→ **What to do**
Find the lines of data that contain the string "tyrosine", then list them.

→ **Material provided**
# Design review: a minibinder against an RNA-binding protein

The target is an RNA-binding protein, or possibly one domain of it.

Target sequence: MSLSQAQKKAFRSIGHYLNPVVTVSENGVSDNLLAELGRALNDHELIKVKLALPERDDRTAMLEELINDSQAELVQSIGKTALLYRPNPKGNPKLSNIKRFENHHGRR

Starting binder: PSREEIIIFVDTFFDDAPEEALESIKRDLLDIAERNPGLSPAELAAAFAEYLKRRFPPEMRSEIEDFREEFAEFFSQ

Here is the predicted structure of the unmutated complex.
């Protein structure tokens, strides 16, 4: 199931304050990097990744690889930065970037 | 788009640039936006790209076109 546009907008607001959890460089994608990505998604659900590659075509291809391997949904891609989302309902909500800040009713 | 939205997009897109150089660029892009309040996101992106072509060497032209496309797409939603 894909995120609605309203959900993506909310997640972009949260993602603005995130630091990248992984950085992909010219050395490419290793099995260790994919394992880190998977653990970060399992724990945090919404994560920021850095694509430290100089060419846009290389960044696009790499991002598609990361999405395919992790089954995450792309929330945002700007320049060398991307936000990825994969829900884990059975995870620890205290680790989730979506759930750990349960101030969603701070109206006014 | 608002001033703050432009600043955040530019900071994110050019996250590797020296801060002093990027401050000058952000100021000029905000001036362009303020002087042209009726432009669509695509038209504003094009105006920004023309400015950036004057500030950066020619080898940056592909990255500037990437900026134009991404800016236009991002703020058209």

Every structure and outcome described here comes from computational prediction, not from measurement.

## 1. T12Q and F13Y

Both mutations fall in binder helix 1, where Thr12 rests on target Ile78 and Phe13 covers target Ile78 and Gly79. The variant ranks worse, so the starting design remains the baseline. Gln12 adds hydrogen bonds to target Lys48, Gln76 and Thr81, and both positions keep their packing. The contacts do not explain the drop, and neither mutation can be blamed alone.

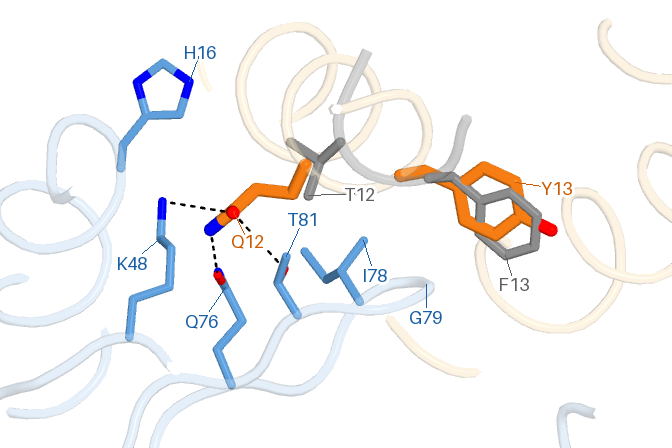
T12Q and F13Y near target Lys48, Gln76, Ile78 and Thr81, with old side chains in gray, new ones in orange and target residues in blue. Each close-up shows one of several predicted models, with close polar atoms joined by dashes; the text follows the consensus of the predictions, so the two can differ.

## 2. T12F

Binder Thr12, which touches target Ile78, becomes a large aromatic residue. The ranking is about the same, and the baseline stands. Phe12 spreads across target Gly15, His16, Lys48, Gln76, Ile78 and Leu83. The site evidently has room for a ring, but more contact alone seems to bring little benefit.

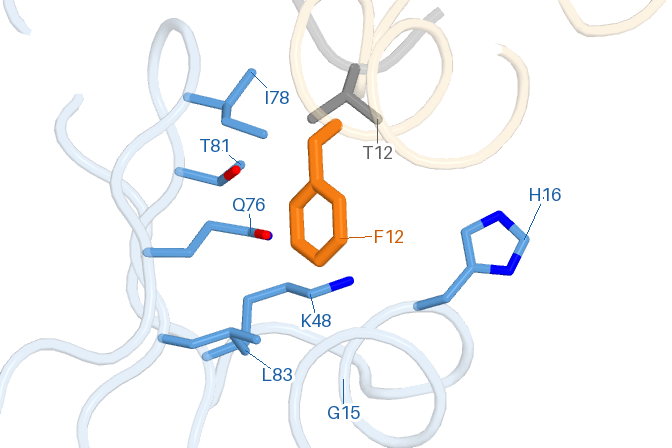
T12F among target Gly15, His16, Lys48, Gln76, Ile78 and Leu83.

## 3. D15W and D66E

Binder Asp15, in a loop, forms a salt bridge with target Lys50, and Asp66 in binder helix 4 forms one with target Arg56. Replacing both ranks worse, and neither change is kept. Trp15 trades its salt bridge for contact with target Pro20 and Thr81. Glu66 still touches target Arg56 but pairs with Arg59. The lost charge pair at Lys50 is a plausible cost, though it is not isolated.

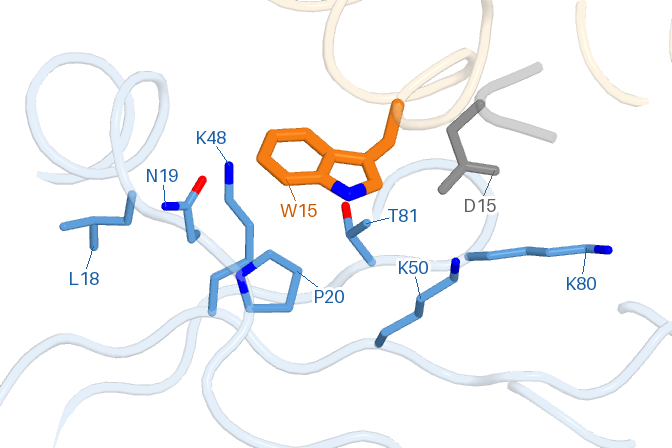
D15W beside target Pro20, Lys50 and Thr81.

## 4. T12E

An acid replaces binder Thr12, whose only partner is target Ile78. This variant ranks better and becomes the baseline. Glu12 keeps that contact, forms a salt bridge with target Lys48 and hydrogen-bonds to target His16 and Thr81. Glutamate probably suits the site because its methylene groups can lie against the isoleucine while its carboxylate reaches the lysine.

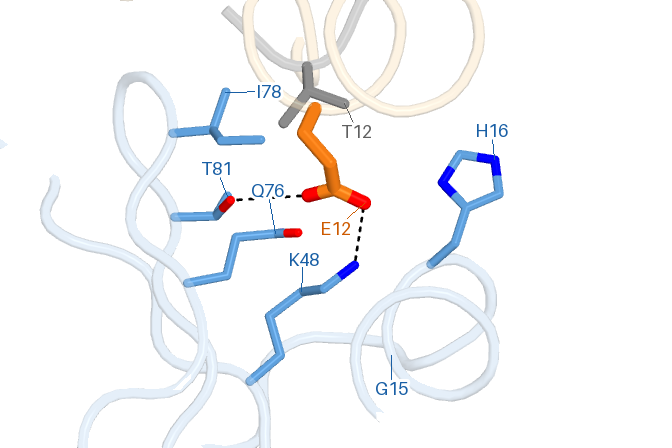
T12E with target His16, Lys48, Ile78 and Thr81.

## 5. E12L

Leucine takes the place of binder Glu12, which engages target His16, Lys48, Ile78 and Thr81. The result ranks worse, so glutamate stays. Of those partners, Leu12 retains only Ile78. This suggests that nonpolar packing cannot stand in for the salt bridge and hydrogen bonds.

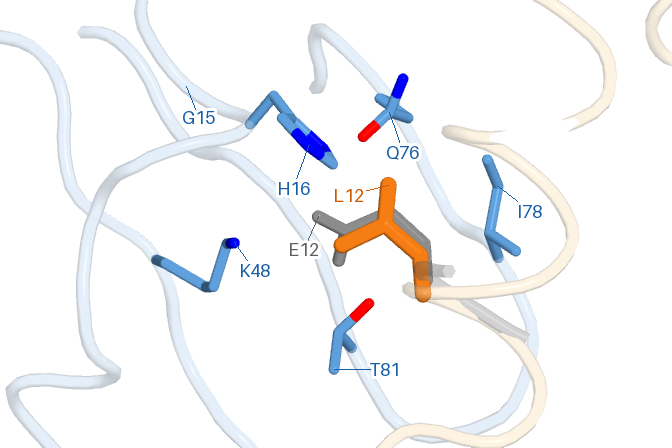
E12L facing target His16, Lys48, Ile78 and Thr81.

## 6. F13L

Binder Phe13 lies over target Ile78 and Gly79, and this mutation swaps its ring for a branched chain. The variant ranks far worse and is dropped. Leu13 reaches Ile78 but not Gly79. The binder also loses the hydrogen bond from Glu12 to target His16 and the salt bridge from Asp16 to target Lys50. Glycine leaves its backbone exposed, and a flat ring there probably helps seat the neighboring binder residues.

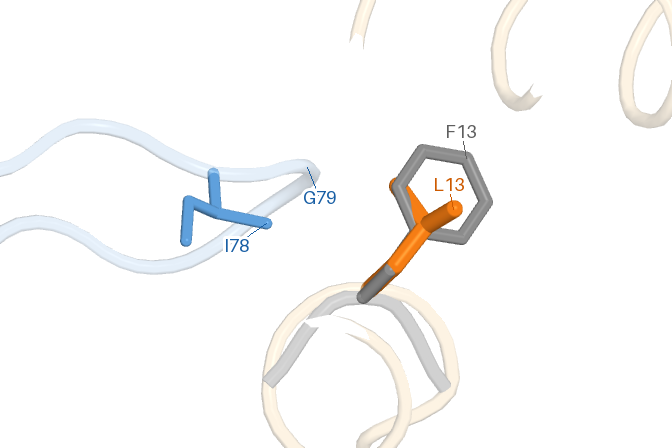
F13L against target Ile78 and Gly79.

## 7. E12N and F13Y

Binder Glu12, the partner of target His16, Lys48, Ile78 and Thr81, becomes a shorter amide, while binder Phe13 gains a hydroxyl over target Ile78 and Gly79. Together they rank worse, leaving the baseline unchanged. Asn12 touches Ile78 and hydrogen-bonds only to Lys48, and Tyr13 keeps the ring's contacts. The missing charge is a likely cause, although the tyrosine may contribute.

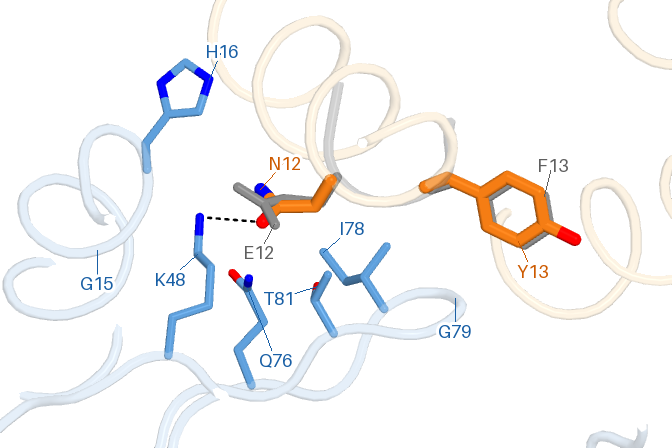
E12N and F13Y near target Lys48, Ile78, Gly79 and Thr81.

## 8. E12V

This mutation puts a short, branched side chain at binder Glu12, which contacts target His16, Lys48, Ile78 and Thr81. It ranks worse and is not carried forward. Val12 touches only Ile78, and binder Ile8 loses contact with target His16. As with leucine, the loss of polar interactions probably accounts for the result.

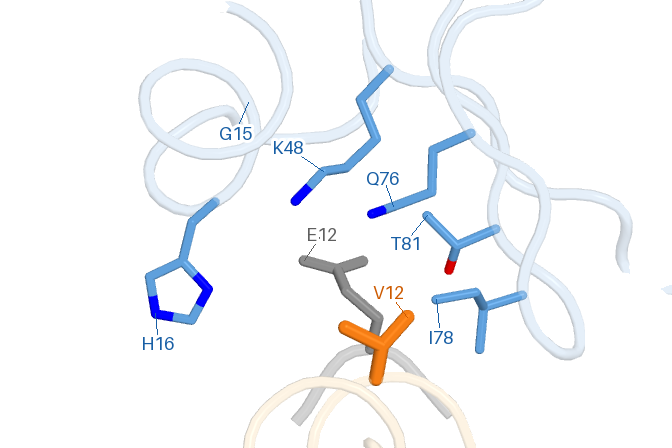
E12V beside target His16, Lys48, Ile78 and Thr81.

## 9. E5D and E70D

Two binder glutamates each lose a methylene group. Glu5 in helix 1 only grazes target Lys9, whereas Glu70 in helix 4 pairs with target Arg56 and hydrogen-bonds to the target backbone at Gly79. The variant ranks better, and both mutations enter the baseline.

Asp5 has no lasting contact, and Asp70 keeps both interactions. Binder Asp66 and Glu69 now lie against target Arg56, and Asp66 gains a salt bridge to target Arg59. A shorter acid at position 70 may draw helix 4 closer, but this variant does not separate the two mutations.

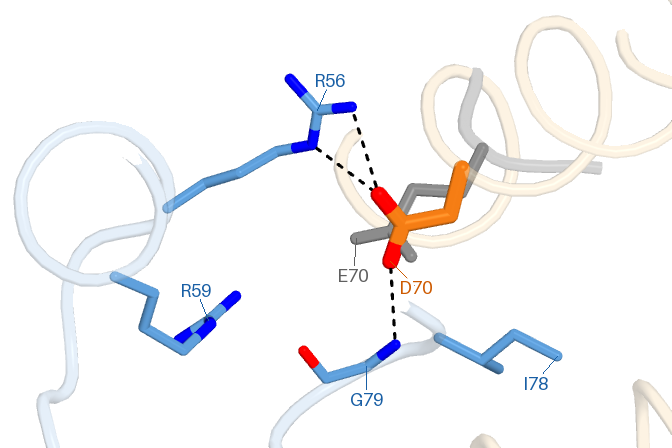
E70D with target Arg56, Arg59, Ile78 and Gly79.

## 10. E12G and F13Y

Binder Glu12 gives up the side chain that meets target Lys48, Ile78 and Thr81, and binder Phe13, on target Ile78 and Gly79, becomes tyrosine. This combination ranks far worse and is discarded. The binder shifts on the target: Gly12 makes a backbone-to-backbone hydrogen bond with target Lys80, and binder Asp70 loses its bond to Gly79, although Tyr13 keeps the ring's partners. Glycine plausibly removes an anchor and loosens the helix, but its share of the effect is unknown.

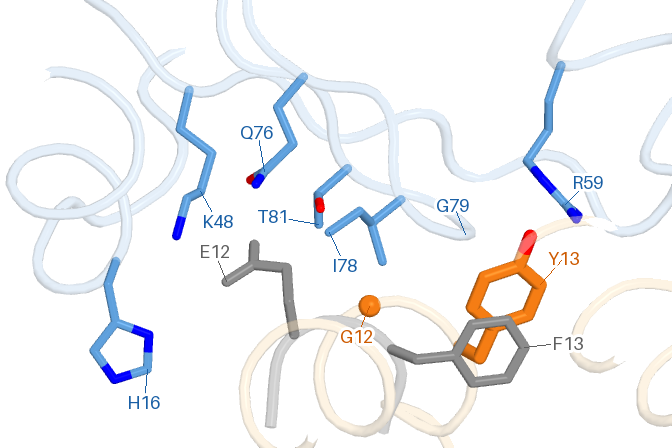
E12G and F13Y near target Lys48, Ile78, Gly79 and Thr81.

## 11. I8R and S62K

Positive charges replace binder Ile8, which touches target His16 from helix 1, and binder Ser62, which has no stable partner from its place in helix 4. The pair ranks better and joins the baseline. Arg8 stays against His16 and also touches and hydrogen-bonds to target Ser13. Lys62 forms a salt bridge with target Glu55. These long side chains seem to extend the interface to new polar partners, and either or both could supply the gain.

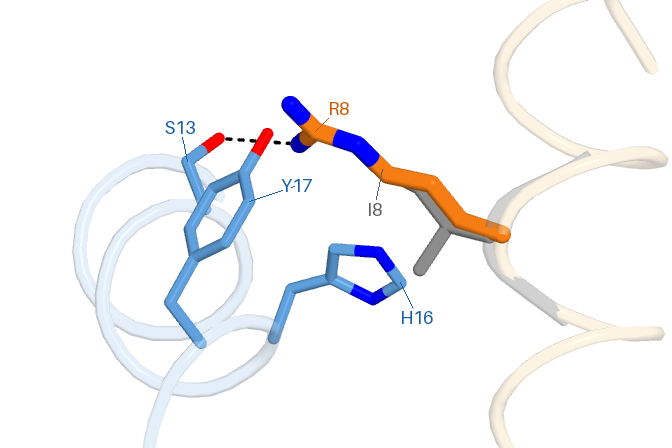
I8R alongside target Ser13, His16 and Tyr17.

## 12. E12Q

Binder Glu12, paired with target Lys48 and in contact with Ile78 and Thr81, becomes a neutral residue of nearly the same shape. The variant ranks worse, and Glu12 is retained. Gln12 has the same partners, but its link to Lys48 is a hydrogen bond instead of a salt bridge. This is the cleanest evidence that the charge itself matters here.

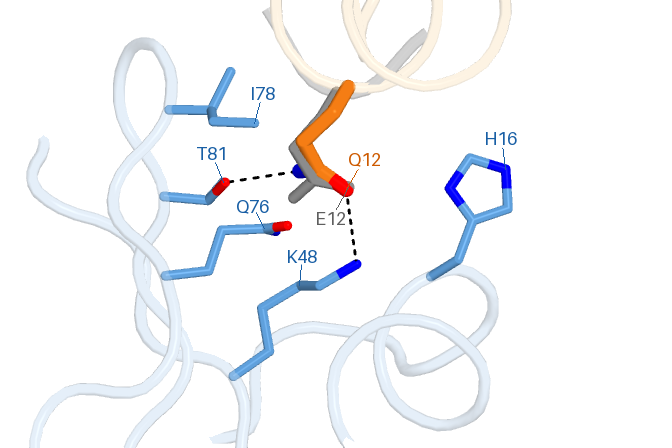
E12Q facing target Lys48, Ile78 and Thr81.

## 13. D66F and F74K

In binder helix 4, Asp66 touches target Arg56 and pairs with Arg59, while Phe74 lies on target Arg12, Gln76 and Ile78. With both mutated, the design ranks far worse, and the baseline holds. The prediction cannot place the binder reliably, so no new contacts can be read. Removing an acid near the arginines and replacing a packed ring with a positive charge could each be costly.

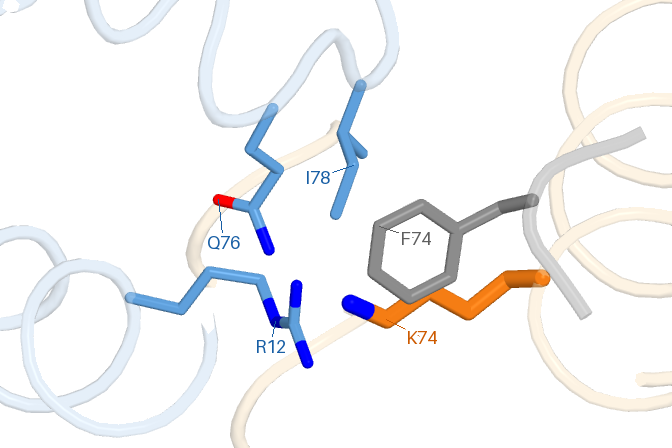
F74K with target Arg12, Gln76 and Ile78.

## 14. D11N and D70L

→ **Expected output**
Binder Glu12, the partner of target His16, Lys48, Ile78 and Thr81, becomes a shorter amide, while binder Phe13 gains a hydroxyl over target Ile78 and Gly79. Together they rank worse, leaving the baseline unchanged. Asn12 touches Ile78 and hydrogen-bonds only to Lys48, and Tyr13 keeps the ring's contacts. The missing charge is a likely cause, although the tyrosine may contribute.
Binder Glu12 gives up the side chain that meets target Lys48, Ile78 and Thr81, and binder Phe13, on target Ile78 and Gly79, becomes tyrosine. This combination ranks far worse and is discarded. The binder shifts on the target: Gly12 makes a backbone-to-backbone hydrogen bond with target Lys80, and binder Asp70 loses its bond to Gly79, although Tyr13 keeps the ring's partners. Glycine plausibly removes an anchor and loosens the helix, but its share of the effect is unknown.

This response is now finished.